Inverse problems in partial differential equations and related topics (potential theory, uniqueness of the
continuation and Carleman estimates, nonlinear functional analysis and calculus of variations). I have a particular
interest and results in the following inverse problems:
- Inverse problem of gravimetry (general uniqueness conditions and local solvability theorems) and related
problems of imaging including prospecting active part of the brain and the source of noise of the aircraft from
exterior measurements of electromagnetic and acoustical fields.
- Inverse problem of conductivity (uniqueness of discontinuous conductivity and numerical methods) and their
applications to medical imaging and nondestructive testing of materials for cracks and inclusions.
- Inverse scattering problem (uniqueness and stability of penetrable and soft scatterers).

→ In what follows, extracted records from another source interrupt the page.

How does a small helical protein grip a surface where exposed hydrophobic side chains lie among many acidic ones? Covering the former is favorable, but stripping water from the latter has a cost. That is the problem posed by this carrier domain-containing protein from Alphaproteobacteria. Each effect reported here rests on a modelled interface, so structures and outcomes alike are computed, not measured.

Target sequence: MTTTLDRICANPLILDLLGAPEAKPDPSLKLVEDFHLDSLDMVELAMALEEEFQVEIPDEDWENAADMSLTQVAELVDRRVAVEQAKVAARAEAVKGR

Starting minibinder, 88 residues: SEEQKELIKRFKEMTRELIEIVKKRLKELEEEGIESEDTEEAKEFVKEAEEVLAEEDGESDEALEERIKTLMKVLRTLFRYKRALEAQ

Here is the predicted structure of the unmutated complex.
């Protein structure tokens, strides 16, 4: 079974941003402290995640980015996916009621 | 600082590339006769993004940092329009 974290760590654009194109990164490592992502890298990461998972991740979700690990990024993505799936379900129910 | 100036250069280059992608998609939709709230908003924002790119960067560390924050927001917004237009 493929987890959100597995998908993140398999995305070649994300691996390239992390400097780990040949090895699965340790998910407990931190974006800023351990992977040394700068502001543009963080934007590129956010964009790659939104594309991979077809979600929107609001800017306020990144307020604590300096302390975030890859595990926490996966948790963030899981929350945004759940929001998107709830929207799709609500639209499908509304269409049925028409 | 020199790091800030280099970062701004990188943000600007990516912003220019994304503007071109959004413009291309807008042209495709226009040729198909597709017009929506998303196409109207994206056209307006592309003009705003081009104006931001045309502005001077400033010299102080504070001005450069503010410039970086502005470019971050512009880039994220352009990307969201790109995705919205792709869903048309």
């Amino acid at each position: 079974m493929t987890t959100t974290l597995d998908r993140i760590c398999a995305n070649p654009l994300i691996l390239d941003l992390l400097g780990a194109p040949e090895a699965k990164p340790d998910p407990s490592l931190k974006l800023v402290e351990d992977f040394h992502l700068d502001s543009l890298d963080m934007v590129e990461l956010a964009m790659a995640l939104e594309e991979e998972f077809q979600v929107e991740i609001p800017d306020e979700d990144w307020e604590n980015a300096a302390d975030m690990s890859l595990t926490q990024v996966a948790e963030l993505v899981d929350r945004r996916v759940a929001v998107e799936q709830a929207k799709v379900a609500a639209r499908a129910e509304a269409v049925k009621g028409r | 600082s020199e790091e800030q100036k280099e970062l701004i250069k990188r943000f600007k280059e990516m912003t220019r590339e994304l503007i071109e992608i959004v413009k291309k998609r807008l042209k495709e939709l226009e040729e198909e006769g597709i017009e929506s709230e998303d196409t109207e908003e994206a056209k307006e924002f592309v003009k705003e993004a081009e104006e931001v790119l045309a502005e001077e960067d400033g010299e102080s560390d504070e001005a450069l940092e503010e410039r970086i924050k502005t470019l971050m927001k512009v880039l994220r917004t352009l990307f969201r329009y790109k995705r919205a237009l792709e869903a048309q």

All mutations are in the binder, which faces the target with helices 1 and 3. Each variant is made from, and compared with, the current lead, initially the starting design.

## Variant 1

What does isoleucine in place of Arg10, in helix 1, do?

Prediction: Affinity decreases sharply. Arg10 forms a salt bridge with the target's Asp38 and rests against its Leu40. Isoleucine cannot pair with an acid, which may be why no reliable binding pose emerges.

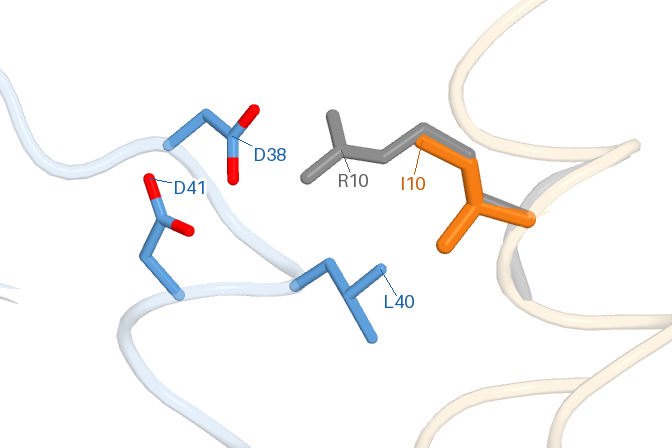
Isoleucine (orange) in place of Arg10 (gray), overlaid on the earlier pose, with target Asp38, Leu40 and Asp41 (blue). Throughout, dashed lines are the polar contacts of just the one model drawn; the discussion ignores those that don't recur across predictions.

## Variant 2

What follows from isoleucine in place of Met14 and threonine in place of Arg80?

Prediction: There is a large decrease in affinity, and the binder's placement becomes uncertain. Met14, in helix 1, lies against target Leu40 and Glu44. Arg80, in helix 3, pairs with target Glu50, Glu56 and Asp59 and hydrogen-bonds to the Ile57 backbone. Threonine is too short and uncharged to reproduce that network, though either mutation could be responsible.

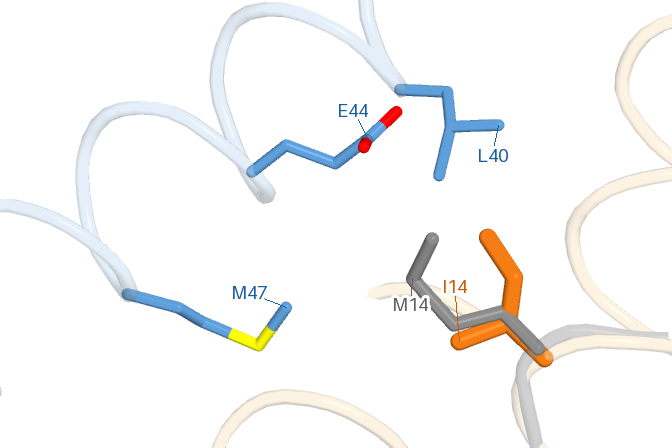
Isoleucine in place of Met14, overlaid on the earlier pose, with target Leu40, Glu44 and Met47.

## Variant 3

- Finding constitutional laws from experimental data (reconstructing nonlinear partial differential equation from all
or some boundary data).
- Uniqueness of the continuation for hyperbolic equations and systems of mathematical physics. This is quite
challenging and important (for optimal control and inverse problems) area, and a sophisticated mathematical
techniques (including Carleman estimates, pseudo convexity, and microlocal analysis) is used here.
- The inverse option pricing problem. Recovery of volatility from current option prices.
This fundamental inverse financial problem has links to inverse parabolic problems with final overdetermination.
It is well-posed, but difficult due to nonlinearity.